● **AIM OF THE TASK**: After going through the data below, state how many lines contain "measured", and nothing else.

------------

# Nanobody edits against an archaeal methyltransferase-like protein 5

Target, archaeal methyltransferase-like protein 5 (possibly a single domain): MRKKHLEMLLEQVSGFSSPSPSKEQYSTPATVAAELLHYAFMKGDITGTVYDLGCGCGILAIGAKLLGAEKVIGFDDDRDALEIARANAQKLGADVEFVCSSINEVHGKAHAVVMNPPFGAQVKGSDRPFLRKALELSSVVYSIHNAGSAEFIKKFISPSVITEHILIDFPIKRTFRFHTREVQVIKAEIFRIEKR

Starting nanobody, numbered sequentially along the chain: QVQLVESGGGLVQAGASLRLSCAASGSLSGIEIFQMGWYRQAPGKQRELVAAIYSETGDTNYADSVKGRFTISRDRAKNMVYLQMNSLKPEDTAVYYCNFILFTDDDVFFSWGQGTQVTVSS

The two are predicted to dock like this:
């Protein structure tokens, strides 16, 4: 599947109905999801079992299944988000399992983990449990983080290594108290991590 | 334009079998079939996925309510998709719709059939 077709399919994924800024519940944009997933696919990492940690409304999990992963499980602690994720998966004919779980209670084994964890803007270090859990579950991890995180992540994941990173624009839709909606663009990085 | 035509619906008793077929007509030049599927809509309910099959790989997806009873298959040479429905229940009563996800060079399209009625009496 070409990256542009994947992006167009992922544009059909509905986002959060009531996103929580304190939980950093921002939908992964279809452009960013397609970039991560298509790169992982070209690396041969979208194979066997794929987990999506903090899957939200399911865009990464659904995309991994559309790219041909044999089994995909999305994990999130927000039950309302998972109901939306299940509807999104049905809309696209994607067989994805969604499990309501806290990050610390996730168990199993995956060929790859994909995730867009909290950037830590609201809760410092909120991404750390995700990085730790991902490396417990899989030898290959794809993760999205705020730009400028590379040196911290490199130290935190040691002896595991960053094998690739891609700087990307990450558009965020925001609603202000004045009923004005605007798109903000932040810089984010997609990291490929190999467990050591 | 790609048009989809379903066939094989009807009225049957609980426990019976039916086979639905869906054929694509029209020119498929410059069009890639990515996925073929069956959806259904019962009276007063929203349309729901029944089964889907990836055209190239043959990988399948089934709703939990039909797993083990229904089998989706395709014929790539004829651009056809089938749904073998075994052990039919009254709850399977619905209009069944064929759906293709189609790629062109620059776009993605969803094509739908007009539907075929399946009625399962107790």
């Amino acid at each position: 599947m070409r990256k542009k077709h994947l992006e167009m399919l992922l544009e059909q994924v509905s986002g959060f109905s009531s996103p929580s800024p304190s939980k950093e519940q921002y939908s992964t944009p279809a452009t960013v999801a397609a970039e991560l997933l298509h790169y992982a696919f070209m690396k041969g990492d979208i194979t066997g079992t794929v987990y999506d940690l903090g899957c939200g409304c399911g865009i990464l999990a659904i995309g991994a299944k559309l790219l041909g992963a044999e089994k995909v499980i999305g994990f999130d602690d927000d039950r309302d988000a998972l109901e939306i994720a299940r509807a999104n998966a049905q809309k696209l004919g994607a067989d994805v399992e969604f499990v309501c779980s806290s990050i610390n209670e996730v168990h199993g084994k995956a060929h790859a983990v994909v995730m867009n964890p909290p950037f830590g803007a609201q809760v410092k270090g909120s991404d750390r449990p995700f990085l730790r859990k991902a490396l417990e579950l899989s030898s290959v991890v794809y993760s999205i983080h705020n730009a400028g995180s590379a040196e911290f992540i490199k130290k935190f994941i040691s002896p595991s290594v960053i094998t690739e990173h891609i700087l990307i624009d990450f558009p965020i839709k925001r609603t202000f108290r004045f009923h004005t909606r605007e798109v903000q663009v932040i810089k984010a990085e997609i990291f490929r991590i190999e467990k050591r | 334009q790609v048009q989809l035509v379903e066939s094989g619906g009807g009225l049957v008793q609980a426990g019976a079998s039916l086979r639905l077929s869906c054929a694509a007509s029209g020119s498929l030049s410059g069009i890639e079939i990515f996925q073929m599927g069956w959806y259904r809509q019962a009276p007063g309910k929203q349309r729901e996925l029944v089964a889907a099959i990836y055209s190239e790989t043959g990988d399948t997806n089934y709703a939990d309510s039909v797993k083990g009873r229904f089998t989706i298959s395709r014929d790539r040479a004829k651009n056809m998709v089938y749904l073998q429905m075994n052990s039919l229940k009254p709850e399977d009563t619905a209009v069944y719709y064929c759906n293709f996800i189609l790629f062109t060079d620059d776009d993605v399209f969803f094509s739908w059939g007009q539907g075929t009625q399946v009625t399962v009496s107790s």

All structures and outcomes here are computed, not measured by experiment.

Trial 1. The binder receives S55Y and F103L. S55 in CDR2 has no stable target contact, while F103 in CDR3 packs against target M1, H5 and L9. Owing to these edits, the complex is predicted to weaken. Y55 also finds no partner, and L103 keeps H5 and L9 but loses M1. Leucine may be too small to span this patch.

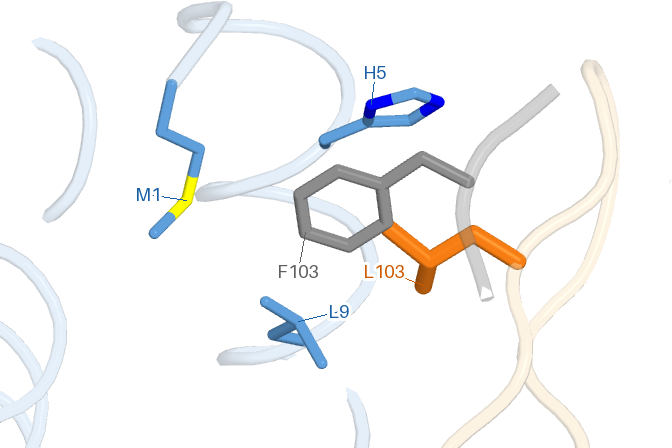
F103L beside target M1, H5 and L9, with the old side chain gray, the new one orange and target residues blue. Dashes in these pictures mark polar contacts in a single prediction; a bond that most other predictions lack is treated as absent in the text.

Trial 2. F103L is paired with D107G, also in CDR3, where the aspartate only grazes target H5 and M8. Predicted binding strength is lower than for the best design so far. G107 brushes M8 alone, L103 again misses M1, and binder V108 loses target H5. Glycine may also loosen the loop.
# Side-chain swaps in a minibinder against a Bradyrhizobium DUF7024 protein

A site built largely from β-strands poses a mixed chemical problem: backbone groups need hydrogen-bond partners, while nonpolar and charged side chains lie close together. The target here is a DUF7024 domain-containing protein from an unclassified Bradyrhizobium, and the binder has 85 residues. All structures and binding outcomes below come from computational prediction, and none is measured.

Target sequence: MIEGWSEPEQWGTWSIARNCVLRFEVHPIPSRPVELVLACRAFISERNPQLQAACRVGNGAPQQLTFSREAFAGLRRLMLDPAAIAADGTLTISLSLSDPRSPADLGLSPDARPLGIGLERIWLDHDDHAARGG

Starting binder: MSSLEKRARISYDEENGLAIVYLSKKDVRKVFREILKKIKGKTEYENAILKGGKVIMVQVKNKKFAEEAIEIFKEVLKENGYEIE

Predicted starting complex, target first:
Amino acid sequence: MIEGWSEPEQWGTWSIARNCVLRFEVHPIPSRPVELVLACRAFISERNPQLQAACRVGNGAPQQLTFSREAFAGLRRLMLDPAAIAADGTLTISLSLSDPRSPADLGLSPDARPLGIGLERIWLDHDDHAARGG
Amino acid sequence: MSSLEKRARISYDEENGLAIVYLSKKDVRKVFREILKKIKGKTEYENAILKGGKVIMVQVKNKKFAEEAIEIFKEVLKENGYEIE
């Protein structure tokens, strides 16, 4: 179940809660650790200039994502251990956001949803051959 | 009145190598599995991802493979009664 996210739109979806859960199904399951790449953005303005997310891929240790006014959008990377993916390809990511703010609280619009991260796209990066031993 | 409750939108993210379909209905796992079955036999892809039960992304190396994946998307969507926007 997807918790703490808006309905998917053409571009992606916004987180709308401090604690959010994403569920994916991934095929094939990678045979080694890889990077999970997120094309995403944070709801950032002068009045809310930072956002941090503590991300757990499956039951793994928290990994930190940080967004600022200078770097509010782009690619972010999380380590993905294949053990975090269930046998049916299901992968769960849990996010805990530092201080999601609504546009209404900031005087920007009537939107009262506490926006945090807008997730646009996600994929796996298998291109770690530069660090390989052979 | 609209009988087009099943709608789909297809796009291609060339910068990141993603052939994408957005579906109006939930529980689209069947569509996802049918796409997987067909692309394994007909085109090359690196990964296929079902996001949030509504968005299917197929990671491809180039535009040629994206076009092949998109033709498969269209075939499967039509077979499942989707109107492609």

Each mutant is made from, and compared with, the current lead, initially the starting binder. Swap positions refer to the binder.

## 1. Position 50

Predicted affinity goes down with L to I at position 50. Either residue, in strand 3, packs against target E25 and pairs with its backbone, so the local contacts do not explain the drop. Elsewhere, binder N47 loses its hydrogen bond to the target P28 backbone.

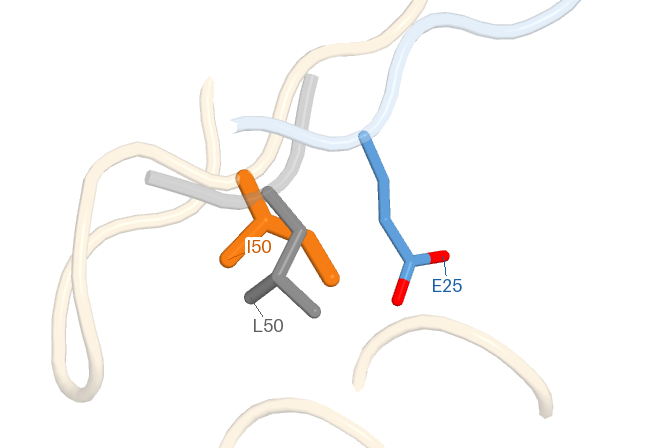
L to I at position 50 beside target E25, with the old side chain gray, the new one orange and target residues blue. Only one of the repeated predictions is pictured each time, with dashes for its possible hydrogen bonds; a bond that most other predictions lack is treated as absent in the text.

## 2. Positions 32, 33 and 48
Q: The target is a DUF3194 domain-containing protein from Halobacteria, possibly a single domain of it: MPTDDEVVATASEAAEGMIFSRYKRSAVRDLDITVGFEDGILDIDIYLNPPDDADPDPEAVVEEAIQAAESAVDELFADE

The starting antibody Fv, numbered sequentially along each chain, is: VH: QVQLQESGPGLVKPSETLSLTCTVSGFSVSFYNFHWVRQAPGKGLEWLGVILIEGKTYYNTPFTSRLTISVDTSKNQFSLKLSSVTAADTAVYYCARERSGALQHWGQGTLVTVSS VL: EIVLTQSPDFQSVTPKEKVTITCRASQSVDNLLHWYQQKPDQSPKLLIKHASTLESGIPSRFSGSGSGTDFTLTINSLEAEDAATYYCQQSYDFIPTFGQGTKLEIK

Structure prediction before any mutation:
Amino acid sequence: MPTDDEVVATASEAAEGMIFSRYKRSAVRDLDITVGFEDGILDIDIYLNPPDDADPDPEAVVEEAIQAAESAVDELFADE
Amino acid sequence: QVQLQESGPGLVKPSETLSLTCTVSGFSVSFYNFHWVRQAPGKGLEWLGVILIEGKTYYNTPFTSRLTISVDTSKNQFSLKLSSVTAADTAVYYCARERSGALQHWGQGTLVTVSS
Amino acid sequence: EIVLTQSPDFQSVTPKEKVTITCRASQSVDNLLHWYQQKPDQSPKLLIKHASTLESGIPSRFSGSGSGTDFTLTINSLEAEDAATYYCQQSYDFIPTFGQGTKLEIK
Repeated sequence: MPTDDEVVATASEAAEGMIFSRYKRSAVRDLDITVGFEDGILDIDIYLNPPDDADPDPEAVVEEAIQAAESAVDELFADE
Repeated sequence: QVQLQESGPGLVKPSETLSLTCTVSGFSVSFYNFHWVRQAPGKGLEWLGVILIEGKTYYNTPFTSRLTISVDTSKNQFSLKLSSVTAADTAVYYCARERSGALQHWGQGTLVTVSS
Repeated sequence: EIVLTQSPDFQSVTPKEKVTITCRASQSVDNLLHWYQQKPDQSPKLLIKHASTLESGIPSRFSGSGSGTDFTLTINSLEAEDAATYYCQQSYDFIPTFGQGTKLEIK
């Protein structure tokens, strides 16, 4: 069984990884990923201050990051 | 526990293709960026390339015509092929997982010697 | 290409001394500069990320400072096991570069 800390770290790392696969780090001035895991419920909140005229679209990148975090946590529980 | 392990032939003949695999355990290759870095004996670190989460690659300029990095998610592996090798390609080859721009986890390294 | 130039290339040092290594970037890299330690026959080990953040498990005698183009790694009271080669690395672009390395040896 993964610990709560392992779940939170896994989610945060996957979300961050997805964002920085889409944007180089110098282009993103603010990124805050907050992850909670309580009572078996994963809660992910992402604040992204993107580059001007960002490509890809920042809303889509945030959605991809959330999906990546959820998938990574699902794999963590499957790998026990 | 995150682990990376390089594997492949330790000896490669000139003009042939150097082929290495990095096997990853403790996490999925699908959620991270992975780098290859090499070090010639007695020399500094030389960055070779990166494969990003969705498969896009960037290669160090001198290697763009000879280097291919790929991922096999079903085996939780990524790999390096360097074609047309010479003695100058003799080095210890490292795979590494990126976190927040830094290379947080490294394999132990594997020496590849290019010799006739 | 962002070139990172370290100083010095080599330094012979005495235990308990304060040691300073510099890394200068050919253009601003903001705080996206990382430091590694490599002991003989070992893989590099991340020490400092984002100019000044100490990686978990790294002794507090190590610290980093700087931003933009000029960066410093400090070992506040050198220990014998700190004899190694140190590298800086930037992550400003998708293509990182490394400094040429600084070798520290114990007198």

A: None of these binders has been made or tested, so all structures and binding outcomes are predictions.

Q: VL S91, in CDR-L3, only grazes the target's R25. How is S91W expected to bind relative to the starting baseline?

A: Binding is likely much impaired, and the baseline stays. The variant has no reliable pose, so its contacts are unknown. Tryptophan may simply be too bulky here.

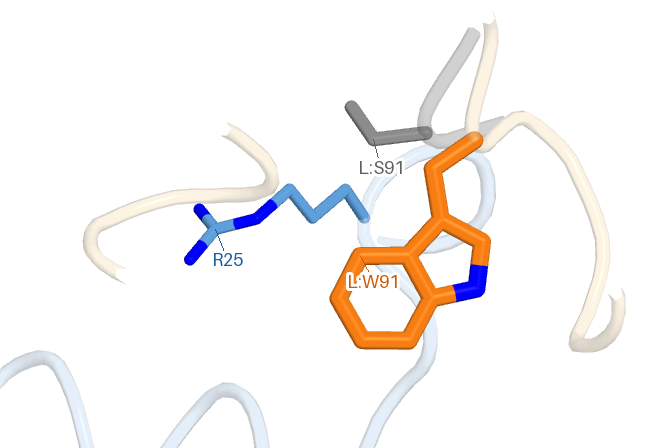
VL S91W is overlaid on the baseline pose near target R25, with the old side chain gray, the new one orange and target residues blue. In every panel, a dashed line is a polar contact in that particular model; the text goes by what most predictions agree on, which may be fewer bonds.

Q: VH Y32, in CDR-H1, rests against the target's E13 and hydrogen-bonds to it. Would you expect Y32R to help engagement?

------------

● **RESPONSE**: 2